Though their acknowledgment of the diversity-performance trade-off was unintentional, it was nonetheless crystal clear: Current efforts to diminish whiteness in the physician workforce cannot realize their full potential, while traditional performance measures remain integral components of the student-to-physician continuum. They also spelled out the fate of time-honored performance assessments in the DEI era – suspicion, diminution, or total elimination of objective indicators of subjective surrogates for real-world achievement and competence.
Ironically, these authors, like almost all DEI proponents, claim that such a “holistic” admissions process, which quite literally turns a blind eye to all measures of excellence, “promotes diversity as a prerequisite for program excellence.” But do DEI practices actually promote excellence among physicians in training, particularly among those for whom the initiatives are intended? One experiment answering this question began in 2022 when the USMLE STEP 1 examination was transitioned to a pass/fail scoring system – a change widely publicized to eradicate its “disproportionate importance” in the traditional residency application process and “encourage a holistic review.” In that very year, international medical academicians noted an alarming “reduction in daily studying time and weeks of advance preparation in 2022 compared to previous years” and a concurrent “notable decline in pass rates among all groups of first-time test takers.” Sadly, students in non-U.S./Canadian schools – the group with the greatest racial and cultural diversity – experienced “the most significant relative drop” in pass rate compared to prior years.

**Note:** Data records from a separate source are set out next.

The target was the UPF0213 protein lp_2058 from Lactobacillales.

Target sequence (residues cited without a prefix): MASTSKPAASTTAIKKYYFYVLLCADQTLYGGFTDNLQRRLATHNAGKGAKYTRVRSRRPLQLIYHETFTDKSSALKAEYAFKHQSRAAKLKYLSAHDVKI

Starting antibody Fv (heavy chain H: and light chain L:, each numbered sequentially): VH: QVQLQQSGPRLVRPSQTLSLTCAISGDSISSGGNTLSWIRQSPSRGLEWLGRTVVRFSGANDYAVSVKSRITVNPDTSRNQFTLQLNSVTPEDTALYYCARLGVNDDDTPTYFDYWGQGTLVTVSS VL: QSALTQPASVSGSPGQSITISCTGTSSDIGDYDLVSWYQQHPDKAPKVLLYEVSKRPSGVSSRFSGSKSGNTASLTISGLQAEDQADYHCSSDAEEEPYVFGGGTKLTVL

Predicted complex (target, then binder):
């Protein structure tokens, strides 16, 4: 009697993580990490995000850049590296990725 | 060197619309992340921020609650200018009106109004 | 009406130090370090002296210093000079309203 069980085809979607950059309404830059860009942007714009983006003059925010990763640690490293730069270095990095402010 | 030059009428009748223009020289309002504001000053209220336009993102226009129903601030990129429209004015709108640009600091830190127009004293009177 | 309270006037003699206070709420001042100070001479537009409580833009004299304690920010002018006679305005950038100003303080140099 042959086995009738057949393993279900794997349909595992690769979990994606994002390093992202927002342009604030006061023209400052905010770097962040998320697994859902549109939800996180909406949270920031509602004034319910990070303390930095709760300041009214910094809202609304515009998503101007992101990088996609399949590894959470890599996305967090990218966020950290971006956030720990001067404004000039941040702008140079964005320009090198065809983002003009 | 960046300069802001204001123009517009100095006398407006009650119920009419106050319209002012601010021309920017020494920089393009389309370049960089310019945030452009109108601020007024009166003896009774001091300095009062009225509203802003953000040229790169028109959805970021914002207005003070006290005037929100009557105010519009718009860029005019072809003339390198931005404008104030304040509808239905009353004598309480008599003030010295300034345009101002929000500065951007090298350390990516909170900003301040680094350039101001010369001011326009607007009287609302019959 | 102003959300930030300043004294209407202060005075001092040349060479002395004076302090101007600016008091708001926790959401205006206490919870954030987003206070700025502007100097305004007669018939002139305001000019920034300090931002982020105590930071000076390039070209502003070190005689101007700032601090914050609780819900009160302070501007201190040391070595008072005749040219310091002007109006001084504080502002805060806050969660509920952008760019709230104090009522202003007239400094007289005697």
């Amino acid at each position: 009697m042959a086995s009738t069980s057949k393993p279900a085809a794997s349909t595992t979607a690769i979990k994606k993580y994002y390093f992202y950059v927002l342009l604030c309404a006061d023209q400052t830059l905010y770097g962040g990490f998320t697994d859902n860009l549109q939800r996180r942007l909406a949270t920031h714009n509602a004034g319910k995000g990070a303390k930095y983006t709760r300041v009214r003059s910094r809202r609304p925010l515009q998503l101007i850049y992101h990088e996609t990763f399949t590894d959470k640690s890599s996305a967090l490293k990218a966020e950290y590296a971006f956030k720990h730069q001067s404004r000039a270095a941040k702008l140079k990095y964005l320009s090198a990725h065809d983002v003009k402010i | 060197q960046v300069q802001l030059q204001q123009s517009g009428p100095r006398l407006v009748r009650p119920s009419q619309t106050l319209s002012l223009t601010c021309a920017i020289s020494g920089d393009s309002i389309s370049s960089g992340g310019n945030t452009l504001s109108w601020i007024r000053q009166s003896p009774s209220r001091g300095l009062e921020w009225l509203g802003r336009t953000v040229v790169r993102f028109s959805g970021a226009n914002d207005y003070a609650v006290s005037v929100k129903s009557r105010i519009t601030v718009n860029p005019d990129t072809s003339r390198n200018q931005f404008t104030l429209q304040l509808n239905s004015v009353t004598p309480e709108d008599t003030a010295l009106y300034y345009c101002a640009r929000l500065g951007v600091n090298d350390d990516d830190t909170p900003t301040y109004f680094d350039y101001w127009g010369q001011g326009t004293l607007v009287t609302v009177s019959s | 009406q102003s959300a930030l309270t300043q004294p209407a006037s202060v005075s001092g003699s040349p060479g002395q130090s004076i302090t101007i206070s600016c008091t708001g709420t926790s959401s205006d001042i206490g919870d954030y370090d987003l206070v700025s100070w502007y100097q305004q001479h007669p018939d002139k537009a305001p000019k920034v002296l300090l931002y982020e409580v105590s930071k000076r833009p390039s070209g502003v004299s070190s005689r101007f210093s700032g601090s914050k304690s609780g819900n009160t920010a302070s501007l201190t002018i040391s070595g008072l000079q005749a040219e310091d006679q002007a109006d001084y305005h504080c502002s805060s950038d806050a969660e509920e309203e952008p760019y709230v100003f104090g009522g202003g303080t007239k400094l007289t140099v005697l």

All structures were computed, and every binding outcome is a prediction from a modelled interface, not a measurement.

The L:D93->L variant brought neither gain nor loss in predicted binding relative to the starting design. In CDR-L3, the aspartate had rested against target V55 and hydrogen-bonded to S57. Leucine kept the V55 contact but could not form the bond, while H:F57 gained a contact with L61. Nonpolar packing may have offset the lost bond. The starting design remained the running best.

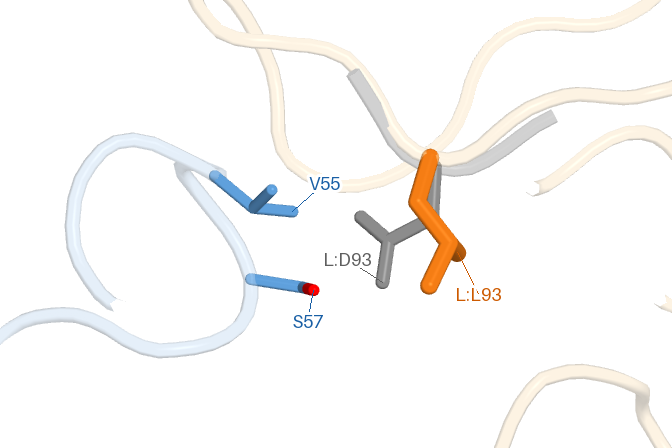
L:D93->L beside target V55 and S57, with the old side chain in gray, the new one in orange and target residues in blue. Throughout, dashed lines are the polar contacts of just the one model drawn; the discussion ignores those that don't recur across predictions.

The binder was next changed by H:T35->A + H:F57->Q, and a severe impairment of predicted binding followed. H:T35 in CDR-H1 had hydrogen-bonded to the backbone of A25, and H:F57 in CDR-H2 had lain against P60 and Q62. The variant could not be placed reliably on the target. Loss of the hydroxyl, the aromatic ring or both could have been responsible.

Academic medicine clearly acknowledges the diversity-performance trade-off, perpetuates it through its DEI-driven admissions practices, and has chosen to proverbially divide both sides of the equation by “performance” to attain its diversity objectives. Instead of critically addressing the FAA’s essential question – “How much of a change in job performance is acceptable to achieve what diversity goals?” – academic medicine has opted to avoid the issue entirely through systematic erasure of all measurable indicators of excellence. The consequences of this top-down oxymoronic denial and preservation of the diversity-performance trade-off are felt by many: Aspiring physicians whose likelihood of acceptance into the profession is diminished by their lack of melanin, UIM physicians in training whose clinical acumen continuously reflects their inadequate preparation and especially, patients who deserve the safest medical system and most competent physician workforce.
Landon Kunzelman is a pathology resident.